[Stored items from a collection]
* * * * * * *
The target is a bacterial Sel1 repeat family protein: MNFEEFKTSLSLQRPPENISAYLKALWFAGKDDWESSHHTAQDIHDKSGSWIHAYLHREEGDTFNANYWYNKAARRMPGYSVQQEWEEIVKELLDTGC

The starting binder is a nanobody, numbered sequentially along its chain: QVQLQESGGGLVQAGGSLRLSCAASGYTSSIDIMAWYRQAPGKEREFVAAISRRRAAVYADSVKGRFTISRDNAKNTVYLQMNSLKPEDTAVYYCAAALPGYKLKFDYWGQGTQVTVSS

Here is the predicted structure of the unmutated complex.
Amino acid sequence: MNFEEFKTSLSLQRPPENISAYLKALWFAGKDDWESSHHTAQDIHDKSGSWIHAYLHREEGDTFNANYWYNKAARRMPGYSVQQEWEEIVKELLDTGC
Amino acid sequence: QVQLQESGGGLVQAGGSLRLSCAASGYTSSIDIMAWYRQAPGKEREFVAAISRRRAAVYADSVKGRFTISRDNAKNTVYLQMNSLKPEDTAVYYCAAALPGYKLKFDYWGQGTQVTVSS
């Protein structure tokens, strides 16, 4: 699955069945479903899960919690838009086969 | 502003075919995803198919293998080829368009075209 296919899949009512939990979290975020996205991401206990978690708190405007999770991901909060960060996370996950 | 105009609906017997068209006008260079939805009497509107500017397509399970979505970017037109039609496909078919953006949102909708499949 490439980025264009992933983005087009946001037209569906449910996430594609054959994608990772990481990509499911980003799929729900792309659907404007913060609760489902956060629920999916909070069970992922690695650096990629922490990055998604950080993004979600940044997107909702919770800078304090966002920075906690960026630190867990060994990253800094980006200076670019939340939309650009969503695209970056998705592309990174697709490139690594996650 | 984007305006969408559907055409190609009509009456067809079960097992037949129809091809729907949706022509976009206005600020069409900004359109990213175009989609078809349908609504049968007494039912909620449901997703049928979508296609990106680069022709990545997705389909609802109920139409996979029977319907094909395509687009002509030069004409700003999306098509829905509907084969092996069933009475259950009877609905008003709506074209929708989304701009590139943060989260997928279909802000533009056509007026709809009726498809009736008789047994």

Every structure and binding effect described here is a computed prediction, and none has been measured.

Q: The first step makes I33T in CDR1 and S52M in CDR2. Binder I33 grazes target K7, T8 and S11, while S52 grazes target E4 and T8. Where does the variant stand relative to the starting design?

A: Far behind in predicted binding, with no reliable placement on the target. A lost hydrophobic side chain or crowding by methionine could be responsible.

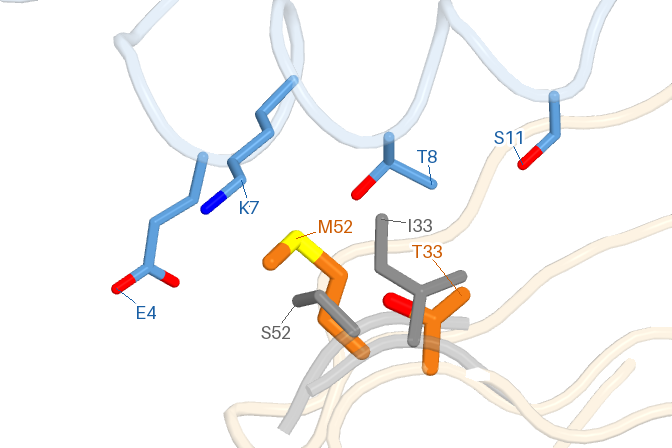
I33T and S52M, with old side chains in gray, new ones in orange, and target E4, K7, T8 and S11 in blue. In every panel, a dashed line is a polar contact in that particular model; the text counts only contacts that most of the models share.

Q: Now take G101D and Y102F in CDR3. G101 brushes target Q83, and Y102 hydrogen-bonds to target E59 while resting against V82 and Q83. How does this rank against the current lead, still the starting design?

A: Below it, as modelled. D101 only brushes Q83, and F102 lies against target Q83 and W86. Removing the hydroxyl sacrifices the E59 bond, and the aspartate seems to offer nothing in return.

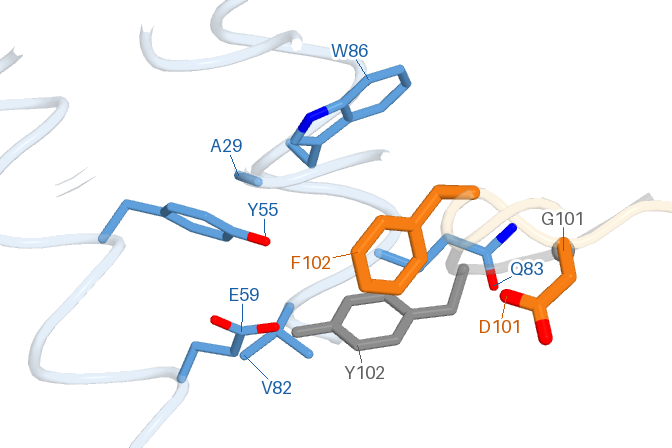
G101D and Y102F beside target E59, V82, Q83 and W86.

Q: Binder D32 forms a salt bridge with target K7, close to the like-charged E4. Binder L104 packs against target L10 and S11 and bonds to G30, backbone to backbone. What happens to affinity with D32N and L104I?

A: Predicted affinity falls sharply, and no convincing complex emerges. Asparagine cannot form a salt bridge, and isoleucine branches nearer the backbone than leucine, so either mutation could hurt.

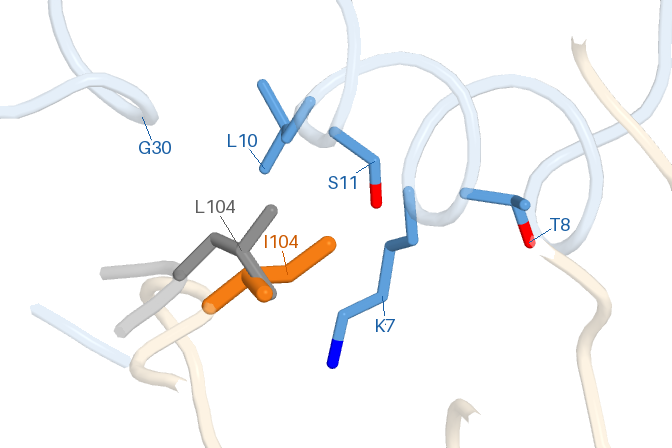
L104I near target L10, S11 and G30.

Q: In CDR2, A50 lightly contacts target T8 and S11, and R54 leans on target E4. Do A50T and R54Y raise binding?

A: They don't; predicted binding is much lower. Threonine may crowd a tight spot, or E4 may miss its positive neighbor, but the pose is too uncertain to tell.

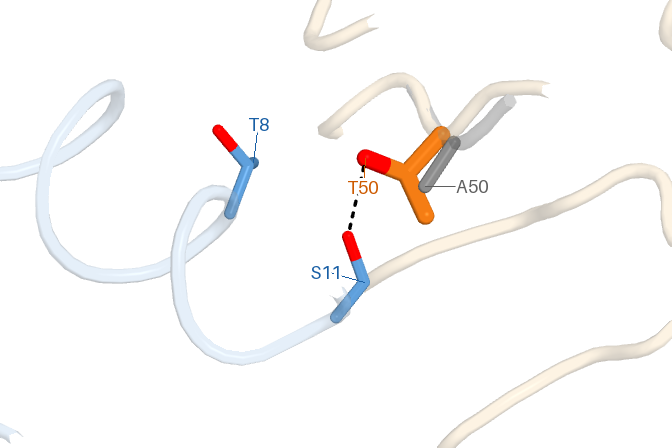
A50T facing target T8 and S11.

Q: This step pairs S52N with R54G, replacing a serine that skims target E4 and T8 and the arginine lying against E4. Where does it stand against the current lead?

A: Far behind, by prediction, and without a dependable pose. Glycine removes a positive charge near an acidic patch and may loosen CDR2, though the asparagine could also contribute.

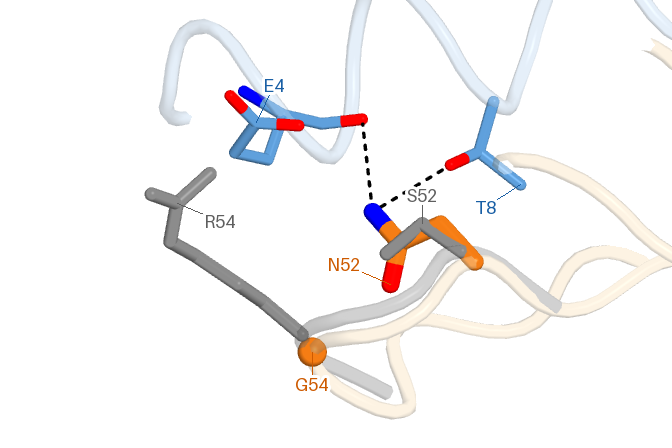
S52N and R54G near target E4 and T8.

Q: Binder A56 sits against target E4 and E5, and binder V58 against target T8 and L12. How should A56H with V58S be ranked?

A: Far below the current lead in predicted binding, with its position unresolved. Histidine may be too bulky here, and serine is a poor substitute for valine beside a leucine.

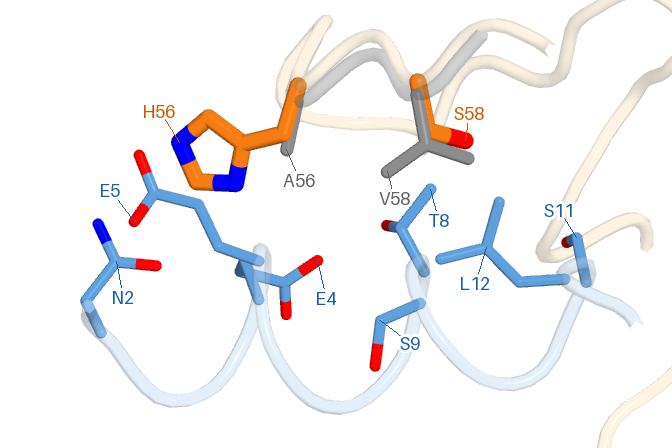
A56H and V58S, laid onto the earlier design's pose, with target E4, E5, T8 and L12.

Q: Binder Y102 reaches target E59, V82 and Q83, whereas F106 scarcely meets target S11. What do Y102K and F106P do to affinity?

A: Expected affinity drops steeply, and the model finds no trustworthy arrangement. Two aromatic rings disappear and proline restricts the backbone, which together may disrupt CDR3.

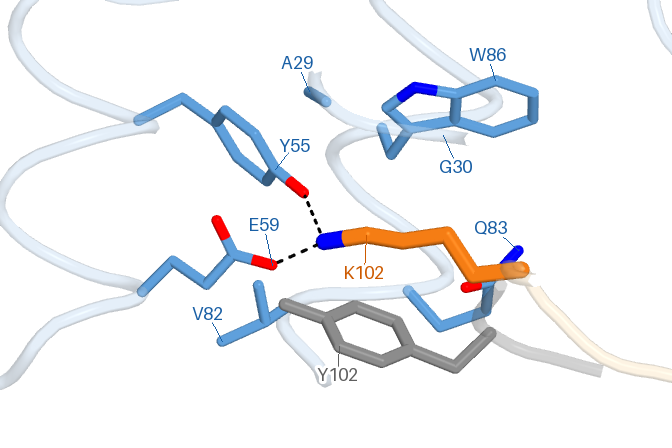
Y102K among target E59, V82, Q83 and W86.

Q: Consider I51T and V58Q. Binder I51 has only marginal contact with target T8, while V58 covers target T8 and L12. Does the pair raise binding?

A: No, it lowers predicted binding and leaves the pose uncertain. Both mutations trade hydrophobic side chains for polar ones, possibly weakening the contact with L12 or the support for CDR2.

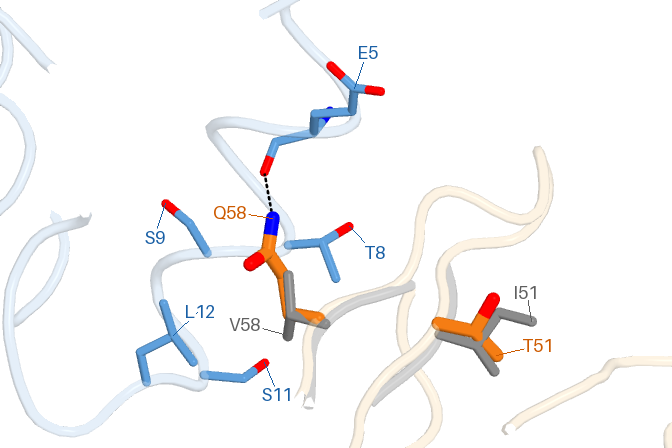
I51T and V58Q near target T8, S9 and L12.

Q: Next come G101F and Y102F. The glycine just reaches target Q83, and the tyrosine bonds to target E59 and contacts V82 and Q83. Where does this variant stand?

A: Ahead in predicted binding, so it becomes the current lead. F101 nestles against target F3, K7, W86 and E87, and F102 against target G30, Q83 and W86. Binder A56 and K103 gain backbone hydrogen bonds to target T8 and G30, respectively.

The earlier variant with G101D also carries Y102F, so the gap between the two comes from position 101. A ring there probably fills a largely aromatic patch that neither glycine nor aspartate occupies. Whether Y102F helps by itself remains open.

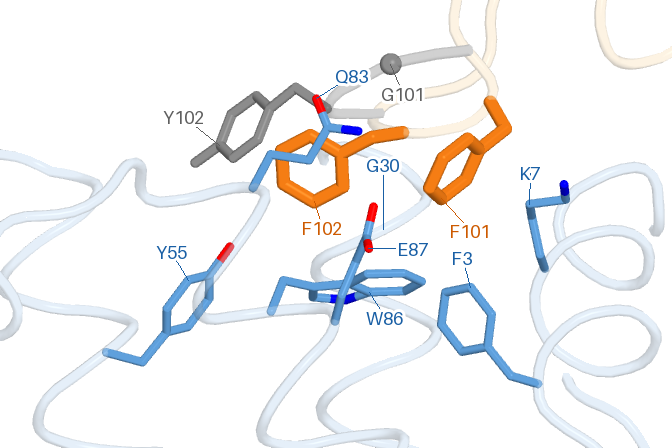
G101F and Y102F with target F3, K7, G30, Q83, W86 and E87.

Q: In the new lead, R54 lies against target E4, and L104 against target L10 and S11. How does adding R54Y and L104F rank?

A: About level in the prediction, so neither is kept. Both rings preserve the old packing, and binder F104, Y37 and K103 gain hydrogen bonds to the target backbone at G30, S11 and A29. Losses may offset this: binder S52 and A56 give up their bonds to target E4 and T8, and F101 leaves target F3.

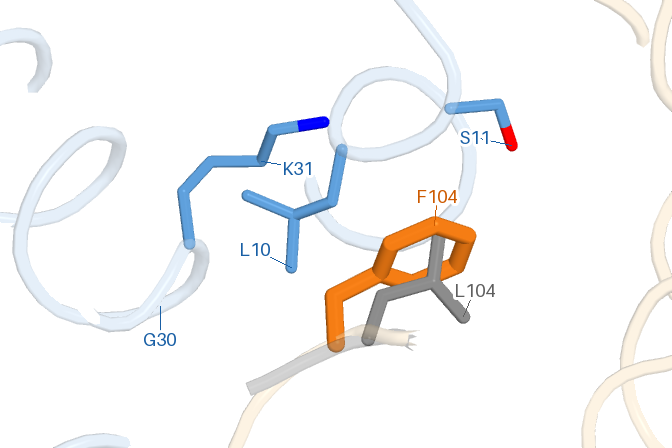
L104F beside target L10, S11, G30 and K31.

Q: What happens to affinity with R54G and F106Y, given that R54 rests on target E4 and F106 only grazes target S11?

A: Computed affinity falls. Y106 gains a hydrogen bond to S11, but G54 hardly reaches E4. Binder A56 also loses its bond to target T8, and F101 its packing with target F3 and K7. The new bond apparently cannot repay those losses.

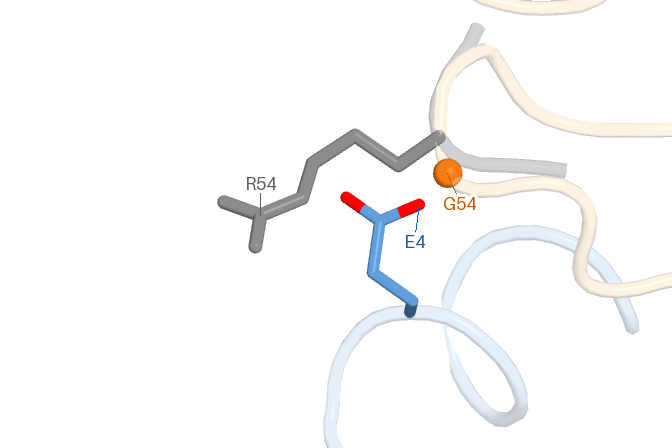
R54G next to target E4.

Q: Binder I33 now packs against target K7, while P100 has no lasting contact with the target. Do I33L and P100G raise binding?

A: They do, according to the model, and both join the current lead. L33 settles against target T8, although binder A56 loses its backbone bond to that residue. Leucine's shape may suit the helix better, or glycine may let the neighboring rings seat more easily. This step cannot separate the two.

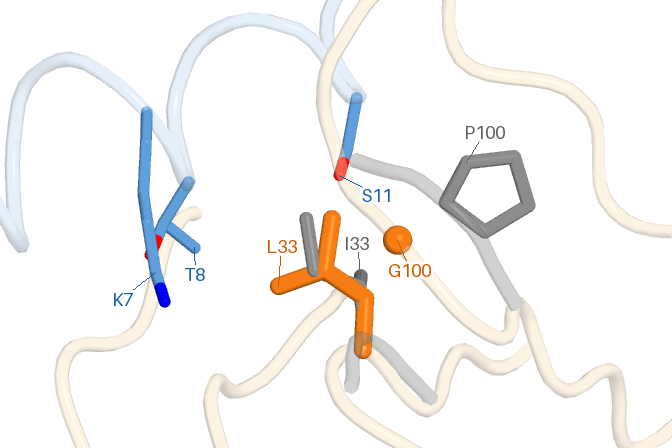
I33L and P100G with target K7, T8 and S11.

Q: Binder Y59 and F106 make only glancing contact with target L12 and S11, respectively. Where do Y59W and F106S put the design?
* * * * * * *
Exercise brief
Find the string "sequence" in the records, then copy each line where it occurs.

Problem solution
Amino acid sequence: MNFEEFKTSLSLQRPPENISAYLKALWFAGKDDWESSHHTAQDIHDKSGSWIHAYLHREEGDTFNANYWYNKAARRMPGYSVQQEWEEIVKELLDTGC
Amino acid sequence: QVQLQESGGGLVQAGGSLRLSCAASGYTSSIDIMAWYRQAPGKEREFVAAISRRRAAVYADSVKGRFTISRDNAKNTVYLQMNSLKPEDTAVYYCAAALPGYKLKFDYWGQGTQVTVSS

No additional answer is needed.